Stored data
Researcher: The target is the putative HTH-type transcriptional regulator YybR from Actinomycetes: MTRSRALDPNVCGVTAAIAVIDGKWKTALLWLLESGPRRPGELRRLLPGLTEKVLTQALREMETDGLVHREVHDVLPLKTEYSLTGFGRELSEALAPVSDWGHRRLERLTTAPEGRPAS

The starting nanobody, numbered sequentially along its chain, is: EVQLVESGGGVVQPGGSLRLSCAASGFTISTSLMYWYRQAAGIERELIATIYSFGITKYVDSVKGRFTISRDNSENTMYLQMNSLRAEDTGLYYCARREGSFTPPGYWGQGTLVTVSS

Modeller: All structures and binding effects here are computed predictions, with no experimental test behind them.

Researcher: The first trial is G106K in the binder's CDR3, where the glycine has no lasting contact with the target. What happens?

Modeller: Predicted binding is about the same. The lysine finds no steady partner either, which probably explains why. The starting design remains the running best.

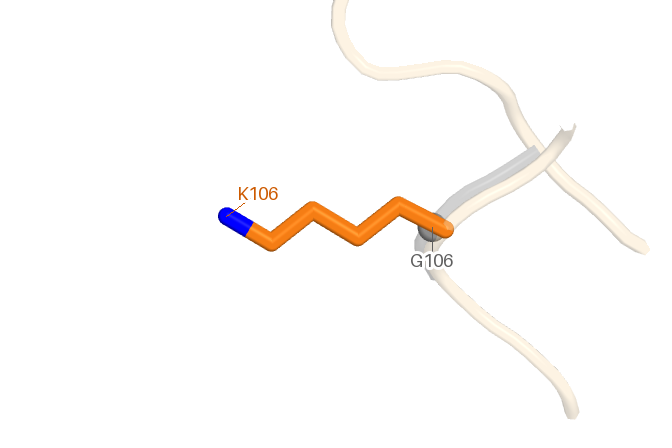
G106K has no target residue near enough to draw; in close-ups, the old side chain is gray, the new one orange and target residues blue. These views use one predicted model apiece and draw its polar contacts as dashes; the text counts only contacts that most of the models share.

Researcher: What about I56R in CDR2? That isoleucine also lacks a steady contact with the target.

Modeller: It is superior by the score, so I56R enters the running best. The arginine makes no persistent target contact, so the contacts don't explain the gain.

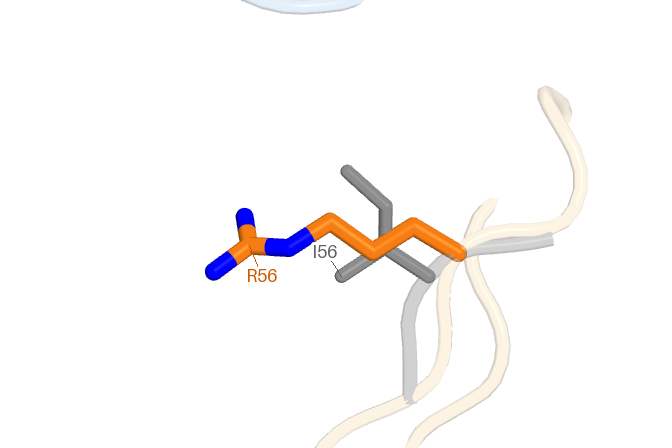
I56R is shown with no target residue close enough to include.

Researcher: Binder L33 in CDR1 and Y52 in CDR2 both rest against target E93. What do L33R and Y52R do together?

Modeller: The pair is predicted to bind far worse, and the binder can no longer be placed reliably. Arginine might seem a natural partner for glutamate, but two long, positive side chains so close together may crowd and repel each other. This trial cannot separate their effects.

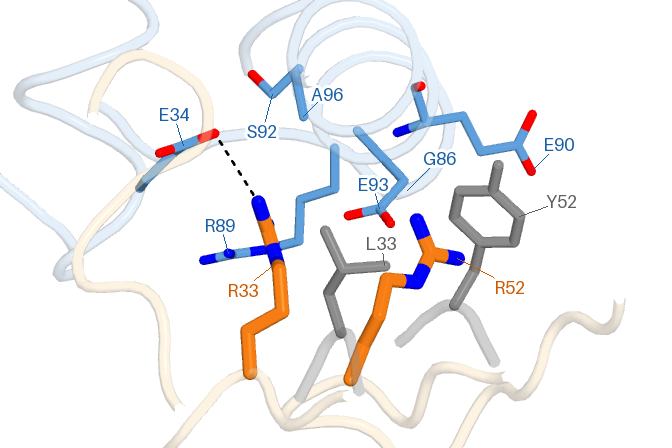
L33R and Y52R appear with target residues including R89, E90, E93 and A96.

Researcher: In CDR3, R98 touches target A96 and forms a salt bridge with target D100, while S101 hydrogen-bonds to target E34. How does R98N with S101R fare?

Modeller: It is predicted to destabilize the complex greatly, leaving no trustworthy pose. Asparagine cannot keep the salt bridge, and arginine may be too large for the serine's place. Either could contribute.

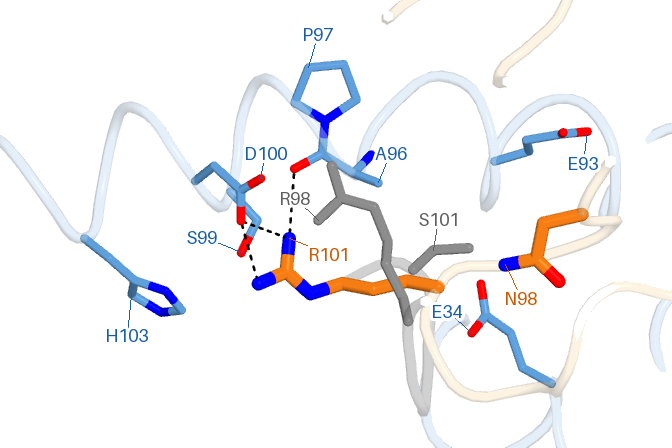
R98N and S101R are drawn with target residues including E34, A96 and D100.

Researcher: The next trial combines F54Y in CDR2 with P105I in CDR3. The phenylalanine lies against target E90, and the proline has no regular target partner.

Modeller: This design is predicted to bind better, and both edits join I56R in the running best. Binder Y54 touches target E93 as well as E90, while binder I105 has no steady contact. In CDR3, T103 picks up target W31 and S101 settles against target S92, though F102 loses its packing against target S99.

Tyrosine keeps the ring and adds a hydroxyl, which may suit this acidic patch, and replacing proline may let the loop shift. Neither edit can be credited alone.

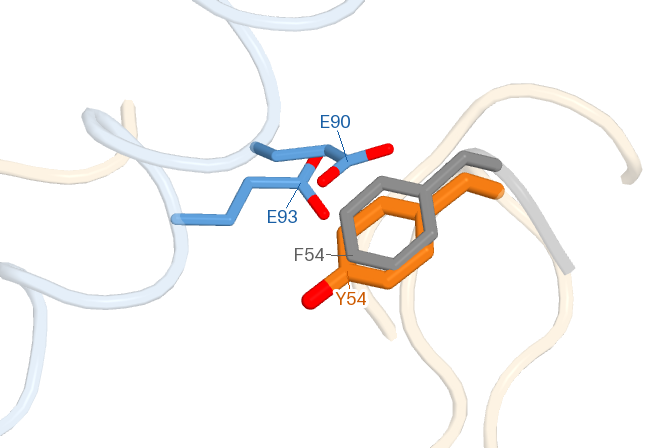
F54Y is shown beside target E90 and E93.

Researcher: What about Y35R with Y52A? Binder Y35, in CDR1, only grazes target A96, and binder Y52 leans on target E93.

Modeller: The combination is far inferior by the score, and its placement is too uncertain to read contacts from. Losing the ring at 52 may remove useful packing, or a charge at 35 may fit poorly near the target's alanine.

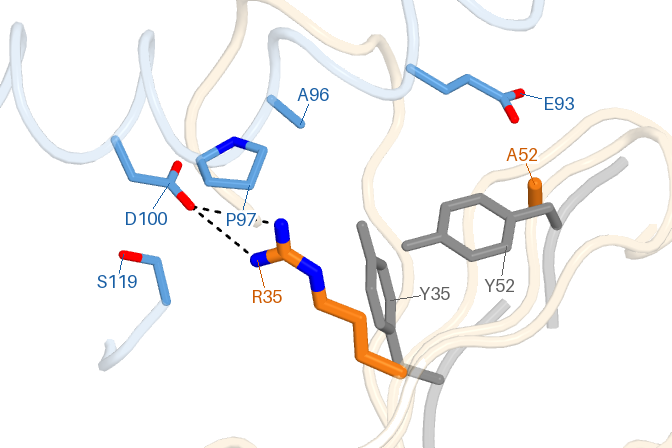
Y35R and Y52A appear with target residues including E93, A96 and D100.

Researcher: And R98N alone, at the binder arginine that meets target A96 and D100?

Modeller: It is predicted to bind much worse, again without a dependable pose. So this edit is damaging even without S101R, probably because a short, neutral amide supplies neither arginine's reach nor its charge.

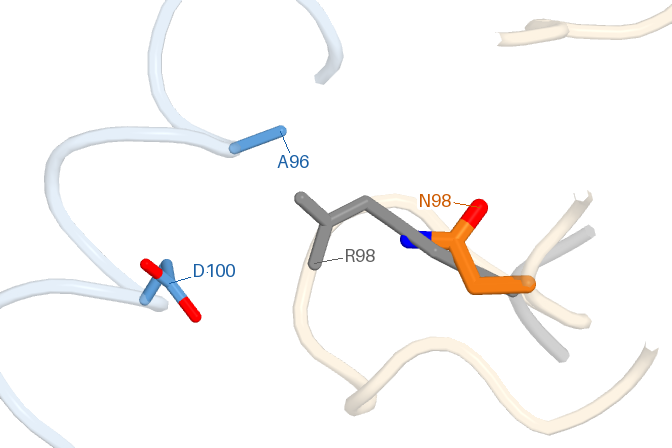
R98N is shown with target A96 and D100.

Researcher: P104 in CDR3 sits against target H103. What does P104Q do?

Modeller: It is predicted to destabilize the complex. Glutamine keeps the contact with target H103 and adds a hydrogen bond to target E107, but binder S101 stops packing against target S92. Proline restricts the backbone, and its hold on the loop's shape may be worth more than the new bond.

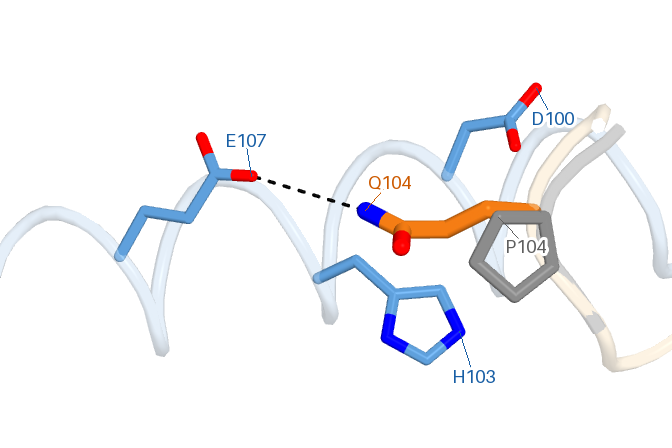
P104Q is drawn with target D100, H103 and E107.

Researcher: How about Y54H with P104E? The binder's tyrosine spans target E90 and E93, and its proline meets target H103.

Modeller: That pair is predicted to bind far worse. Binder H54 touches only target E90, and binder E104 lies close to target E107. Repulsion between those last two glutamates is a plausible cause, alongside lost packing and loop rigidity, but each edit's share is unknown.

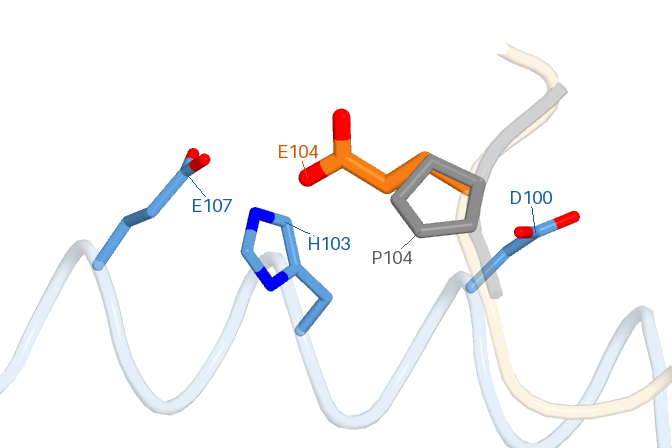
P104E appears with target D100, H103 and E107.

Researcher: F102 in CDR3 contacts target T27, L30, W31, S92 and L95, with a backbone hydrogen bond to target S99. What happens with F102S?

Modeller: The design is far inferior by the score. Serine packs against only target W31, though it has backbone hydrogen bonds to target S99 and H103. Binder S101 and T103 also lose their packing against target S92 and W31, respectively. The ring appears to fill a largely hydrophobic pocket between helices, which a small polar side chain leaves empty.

◆ Directions
Work from the entries above. Set down exactly and only the lines from the line with "Researcher: What about Y35R" to the line with "Researcher: P104 in", both included, and leave the pictures out.

◆ Expected output
Researcher: What about Y35R with Y52A? Binder Y35, in CDR1, only grazes target A96, and binder Y52 leans on target E93.

Modeller: The combination is far inferior by the score, and its placement is too uncertain to read contacts from. Losing the ring at 52 may remove useful packing, or a charge at 35 may fit poorly near the target's alanine.

Y35R and Y52A appear with target residues including E93, A96 and D100.

Researcher: And R98N alone, at the binder arginine that meets target A96 and D100?

Modeller: It is predicted to bind much worse, again without a dependable pose. So this edit is damaging even without S101R, probably because a short, neutral amide supplies neither arginine's reach nor its charge.

R98N is shown with target A96 and D100.

Researcher: P104 in CDR3 sits against target H103. What does P104Q do?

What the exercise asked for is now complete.